# ACTIVITY:
Every entry below should be returned exactly as it appears, with pictures left out.

# PROVIDED MATERIAL:
________________
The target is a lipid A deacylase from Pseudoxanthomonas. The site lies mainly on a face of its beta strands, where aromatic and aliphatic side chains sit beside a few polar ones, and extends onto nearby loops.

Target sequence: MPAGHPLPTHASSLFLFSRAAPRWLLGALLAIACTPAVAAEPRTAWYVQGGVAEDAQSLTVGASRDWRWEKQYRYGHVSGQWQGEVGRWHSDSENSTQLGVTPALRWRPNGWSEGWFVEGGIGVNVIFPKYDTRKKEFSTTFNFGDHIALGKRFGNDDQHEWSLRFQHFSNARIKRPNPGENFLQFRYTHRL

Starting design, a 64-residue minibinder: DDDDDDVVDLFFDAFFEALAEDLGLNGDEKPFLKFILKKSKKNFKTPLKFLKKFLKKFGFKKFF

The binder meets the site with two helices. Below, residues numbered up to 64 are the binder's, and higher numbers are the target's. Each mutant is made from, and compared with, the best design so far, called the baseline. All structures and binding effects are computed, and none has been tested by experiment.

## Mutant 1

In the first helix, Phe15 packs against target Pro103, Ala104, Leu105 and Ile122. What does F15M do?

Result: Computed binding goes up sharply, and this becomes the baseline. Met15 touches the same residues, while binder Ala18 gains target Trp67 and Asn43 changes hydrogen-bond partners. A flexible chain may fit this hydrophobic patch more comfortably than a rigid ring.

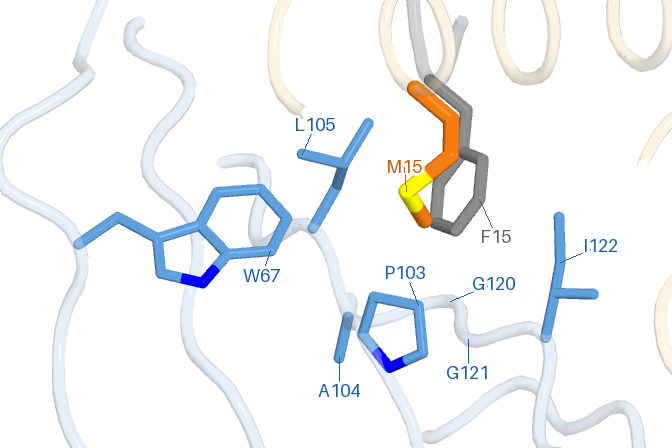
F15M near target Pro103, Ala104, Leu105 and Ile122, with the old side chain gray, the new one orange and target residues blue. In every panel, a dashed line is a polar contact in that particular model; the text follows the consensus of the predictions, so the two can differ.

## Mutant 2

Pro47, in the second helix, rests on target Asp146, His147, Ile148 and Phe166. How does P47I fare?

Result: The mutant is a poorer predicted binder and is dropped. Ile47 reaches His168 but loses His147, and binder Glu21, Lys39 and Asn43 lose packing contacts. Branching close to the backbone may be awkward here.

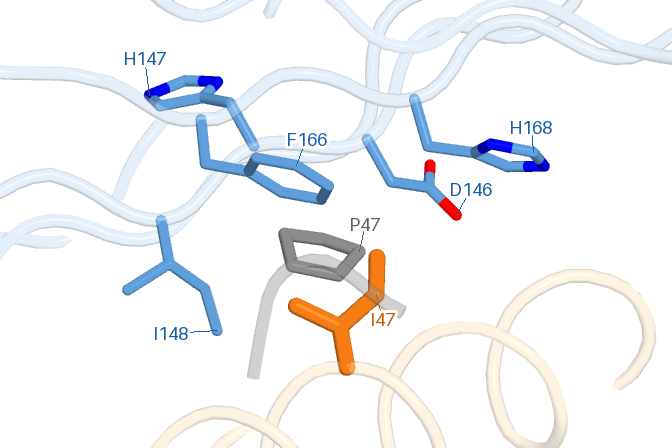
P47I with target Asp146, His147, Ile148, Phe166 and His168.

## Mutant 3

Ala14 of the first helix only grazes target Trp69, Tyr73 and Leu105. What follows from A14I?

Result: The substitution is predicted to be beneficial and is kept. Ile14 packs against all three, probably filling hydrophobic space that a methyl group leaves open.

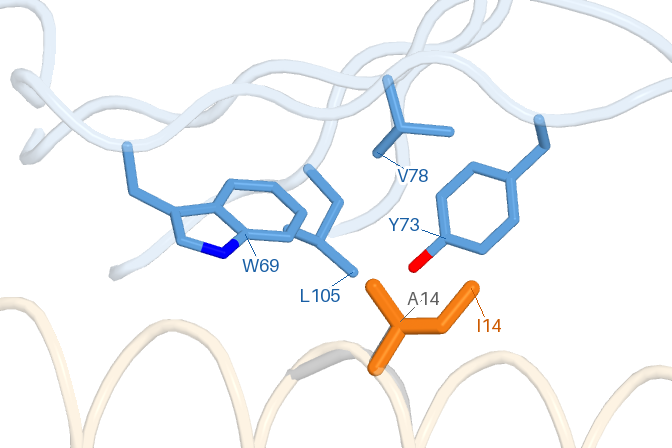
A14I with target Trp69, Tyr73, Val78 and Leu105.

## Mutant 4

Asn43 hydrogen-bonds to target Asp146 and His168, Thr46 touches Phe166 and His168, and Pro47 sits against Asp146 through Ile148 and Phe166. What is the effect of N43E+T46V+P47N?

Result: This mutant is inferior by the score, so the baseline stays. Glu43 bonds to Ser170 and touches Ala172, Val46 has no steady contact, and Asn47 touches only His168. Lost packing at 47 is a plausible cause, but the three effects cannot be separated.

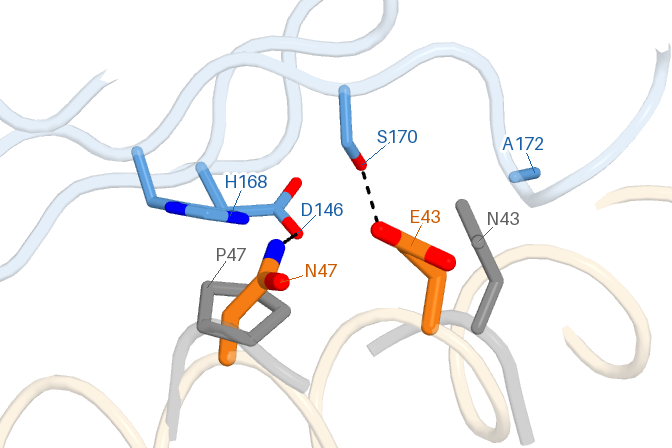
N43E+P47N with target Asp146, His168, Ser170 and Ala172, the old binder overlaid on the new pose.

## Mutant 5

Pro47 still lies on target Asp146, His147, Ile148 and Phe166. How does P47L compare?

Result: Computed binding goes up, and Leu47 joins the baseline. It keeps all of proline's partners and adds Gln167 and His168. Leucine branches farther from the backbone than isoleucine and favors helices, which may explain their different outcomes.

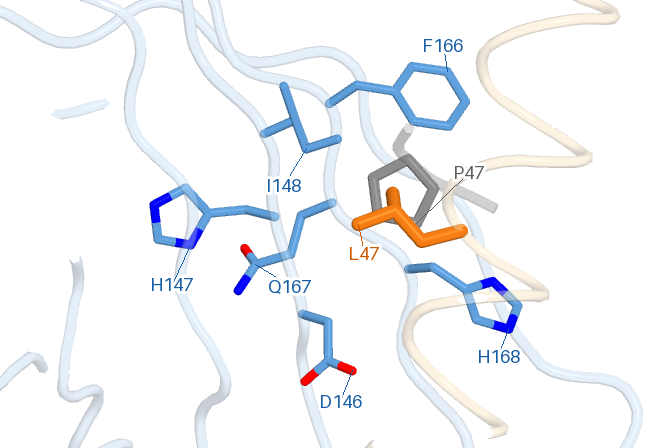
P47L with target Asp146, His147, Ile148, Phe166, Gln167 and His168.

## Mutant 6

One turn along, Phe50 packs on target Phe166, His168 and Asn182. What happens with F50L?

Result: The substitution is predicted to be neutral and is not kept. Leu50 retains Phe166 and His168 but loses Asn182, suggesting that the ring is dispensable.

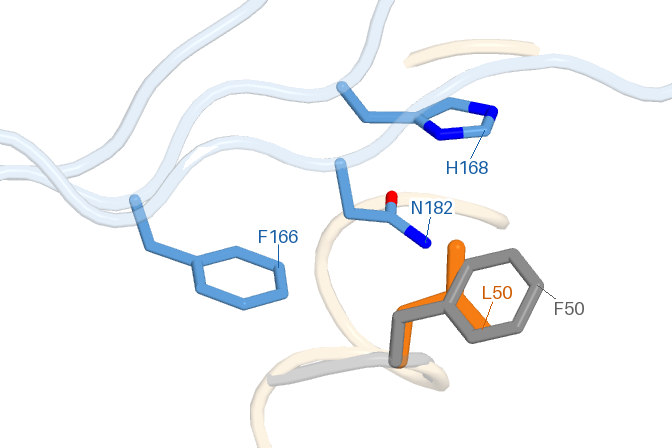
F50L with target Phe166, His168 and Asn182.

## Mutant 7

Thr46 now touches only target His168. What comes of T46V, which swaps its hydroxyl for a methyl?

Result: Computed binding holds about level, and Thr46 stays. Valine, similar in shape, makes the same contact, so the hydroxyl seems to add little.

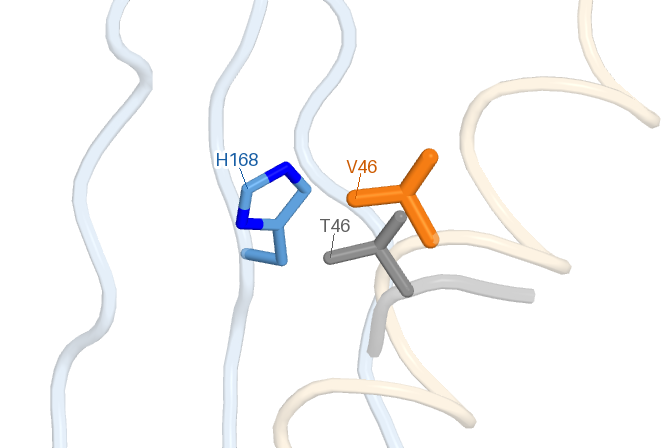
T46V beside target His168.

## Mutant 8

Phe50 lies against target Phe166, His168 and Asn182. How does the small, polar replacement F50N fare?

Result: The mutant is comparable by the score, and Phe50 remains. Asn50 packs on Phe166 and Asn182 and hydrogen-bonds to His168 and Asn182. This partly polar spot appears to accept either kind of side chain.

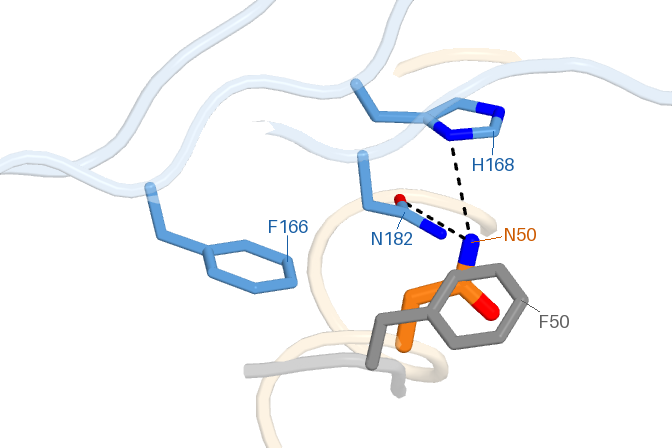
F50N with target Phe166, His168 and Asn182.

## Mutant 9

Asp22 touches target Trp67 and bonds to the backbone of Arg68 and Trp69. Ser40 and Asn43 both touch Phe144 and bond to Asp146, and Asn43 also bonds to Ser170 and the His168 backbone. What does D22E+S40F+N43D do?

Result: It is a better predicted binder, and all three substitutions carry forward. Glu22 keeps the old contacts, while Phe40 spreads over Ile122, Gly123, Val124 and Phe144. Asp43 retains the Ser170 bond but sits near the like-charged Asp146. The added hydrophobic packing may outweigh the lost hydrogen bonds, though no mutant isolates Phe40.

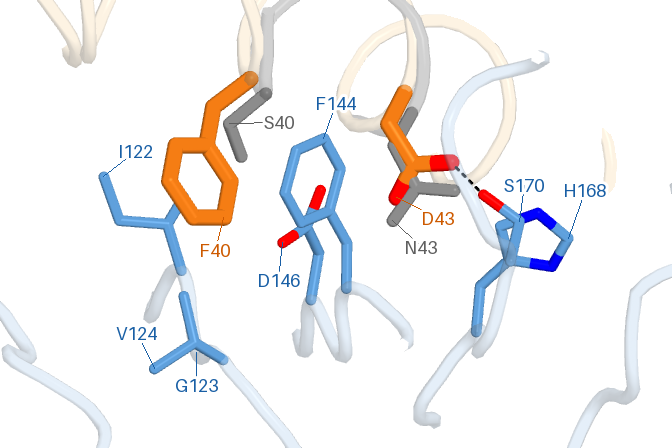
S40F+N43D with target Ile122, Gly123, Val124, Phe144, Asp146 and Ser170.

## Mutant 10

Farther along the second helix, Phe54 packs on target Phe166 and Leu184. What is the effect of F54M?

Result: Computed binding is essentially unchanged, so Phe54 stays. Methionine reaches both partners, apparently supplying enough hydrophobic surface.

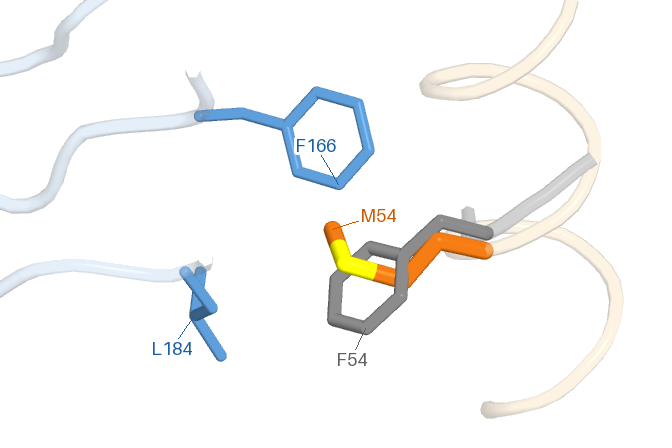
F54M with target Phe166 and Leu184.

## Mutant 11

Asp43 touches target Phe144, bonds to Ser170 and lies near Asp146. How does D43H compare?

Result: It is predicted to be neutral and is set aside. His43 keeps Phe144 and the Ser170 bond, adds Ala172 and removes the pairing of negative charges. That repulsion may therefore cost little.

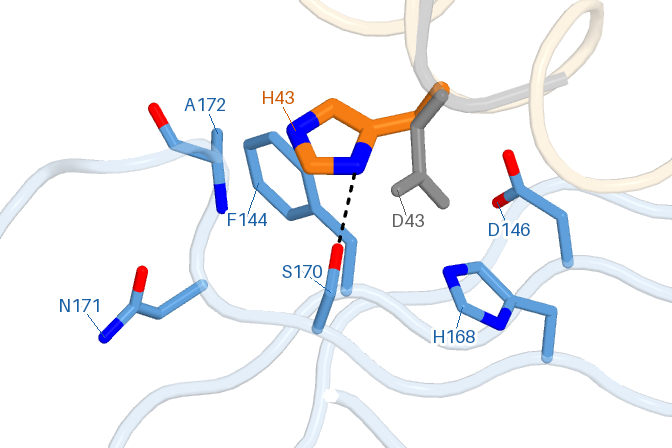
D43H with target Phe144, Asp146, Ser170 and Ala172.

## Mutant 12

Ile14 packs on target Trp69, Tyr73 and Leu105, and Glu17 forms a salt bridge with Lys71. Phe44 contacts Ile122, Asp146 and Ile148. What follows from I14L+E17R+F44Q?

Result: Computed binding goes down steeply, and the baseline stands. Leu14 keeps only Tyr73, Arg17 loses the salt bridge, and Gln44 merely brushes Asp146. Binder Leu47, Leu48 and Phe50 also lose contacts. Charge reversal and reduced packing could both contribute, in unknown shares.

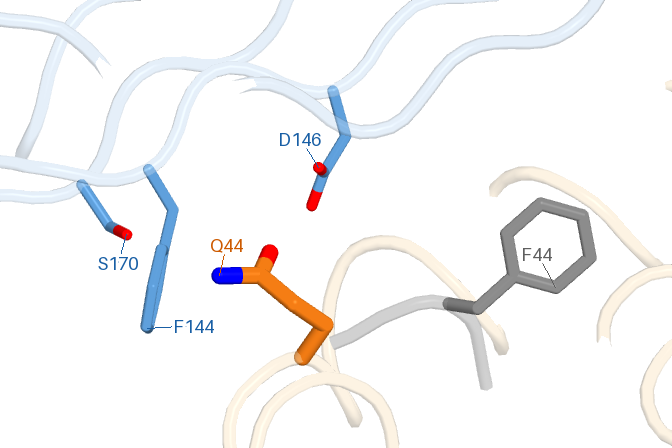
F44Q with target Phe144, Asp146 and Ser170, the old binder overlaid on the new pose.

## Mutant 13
________________
# EXERCISE RESPONSE:
The target is a lipid A deacylase from Pseudoxanthomonas. The site lies mainly on a face of its beta strands, where aromatic and aliphatic side chains sit beside a few polar ones, and extends onto nearby loops.

Target sequence: MPAGHPLPTHASSLFLFSRAAPRWLLGALLAIACTPAVAAEPRTAWYVQGGVAEDAQSLTVGASRDWRWEKQYRYGHVSGQWQGEVGRWHSDSENSTQLGVTPALRWRPNGWSEGWFVEGGIGVNVIFPKYDTRKKEFSTTFNFGDHIALGKRFGNDDQHEWSLRFQHFSNARIKRPNPGENFLQFRYTHRL

Starting design, a 64-residue minibinder: DDDDDDVVDLFFDAFFEALAEDLGLNGDEKPFLKFILKKSKKNFKTPLKFLKKFLKKFGFKKFF

The binder meets the site with two helices. Below, residues numbered up to 64 are the binder's, and higher numbers are the target's. Each mutant is made from, and compared with, the best design so far, called the baseline. All structures and binding effects are computed, and none has been tested by experiment.

## Mutant 1

In the first helix, Phe15 packs against target Pro103, Ala104, Leu105 and Ile122. What does F15M do?

Result: Computed binding goes up sharply, and this becomes the baseline. Met15 touches the same residues, while binder Ala18 gains target Trp67 and Asn43 changes hydrogen-bond partners. A flexible chain may fit this hydrophobic patch more comfortably than a rigid ring.

F15M near target Pro103, Ala104, Leu105 and Ile122, with the old side chain gray, the new one orange and target residues blue. In every panel, a dashed line is a polar contact in that particular model; the text follows the consensus of the predictions, so the two can differ.

## Mutant 2

Pro47, in the second helix, rests on target Asp146, His147, Ile148 and Phe166. How does P47I fare?

Result: The mutant is a poorer predicted binder and is dropped. Ile47 reaches His168 but loses His147, and binder Glu21, Lys39 and Asn43 lose packing contacts. Branching close to the backbone may be awkward here.

P47I with target Asp146, His147, Ile148, Phe166 and His168.

## Mutant 3

Ala14 of the first helix only grazes target Trp69, Tyr73 and Leu105. What follows from A14I?

Result: The substitution is predicted to be beneficial and is kept. Ile14 packs against all three, probably filling hydrophobic space that a methyl group leaves open.

A14I with target Trp69, Tyr73, Val78 and Leu105.

## Mutant 4

Asn43 hydrogen-bonds to target Asp146 and His168, Thr46 touches Phe166 and His168, and Pro47 sits against Asp146 through Ile148 and Phe166. What is the effect of N43E+T46V+P47N?

Result: This mutant is inferior by the score, so the baseline stays. Glu43 bonds to Ser170 and touches Ala172, Val46 has no steady contact, and Asn47 touches only His168. Lost packing at 47 is a plausible cause, but the three effects cannot be separated.

N43E+P47N with target Asp146, His168, Ser170 and Ala172, the old binder overlaid on the new pose.

## Mutant 5

Pro47 still lies on target Asp146, His147, Ile148 and Phe166. How does P47L compare?

Result: Computed binding goes up, and Leu47 joins the baseline. It keeps all of proline's partners and adds Gln167 and His168. Leucine branches farther from the backbone than isoleucine and favors helices, which may explain their different outcomes.

P47L with target Asp146, His147, Ile148, Phe166, Gln167 and His168.

## Mutant 6

One turn along, Phe50 packs on target Phe166, His168 and Asn182. What happens with F50L?

Result: The substitution is predicted to be neutral and is not kept. Leu50 retains Phe166 and His168 but loses Asn182, suggesting that the ring is dispensable.

F50L with target Phe166, His168 and Asn182.

## Mutant 7

Thr46 now touches only target His168. What comes of T46V, which swaps its hydroxyl for a methyl?

Result: Computed binding holds about level, and Thr46 stays. Valine, similar in shape, makes the same contact, so the hydroxyl seems to add little.

T46V beside target His168.

## Mutant 8

Phe50 lies against target Phe166, His168 and Asn182. How does the small, polar replacement F50N fare?

Result: The mutant is comparable by the score, and Phe50 remains. Asn50 packs on Phe166 and Asn182 and hydrogen-bonds to His168 and Asn182. This partly polar spot appears to accept either kind of side chain.

F50N with target Phe166, His168 and Asn182.

## Mutant 9

Asp22 touches target Trp67 and bonds to the backbone of Arg68 and Trp69. Ser40 and Asn43 both touch Phe144 and bond to Asp146, and Asn43 also bonds to Ser170 and the His168 backbone. What does D22E+S40F+N43D do?

Result: It is a better predicted binder, and all three substitutions carry forward. Glu22 keeps the old contacts, while Phe40 spreads over Ile122, Gly123, Val124 and Phe144. Asp43 retains the Ser170 bond but sits near the like-charged Asp146. The added hydrophobic packing may outweigh the lost hydrogen bonds, though no mutant isolates Phe40.

S40F+N43D with target Ile122, Gly123, Val124, Phe144, Asp146 and Ser170.

## Mutant 10

Farther along the second helix, Phe54 packs on target Phe166 and Leu184. What is the effect of F54M?

Result: Computed binding is essentially unchanged, so Phe54 stays. Methionine reaches both partners, apparently supplying enough hydrophobic surface.

F54M with target Phe166 and Leu184.

## Mutant 11

Asp43 touches target Phe144, bonds to Ser170 and lies near Asp146. How does D43H compare?

Result: It is predicted to be neutral and is set aside. His43 keeps Phe144 and the Ser170 bond, adds Ala172 and removes the pairing of negative charges. That repulsion may therefore cost little.

D43H with target Phe144, Asp146, Ser170 and Ala172.

## Mutant 12

Ile14 packs on target Trp69, Tyr73 and Leu105, and Glu17 forms a salt bridge with Lys71. Phe44 contacts Ile122, Asp146 and Ile148. What follows from I14L+E17R+F44Q?

Result: Computed binding goes down steeply, and the baseline stands. Leu14 keeps only Tyr73, Arg17 loses the salt bridge, and Gln44 merely brushes Asp146. Binder Leu47, Leu48 and Phe50 also lose contacts. Charge reversal and reduced packing could both contribute, in unknown shares.

F44Q with target Phe144, Asp146 and Ser170, the old binder overlaid on the new pose.

## Mutant 13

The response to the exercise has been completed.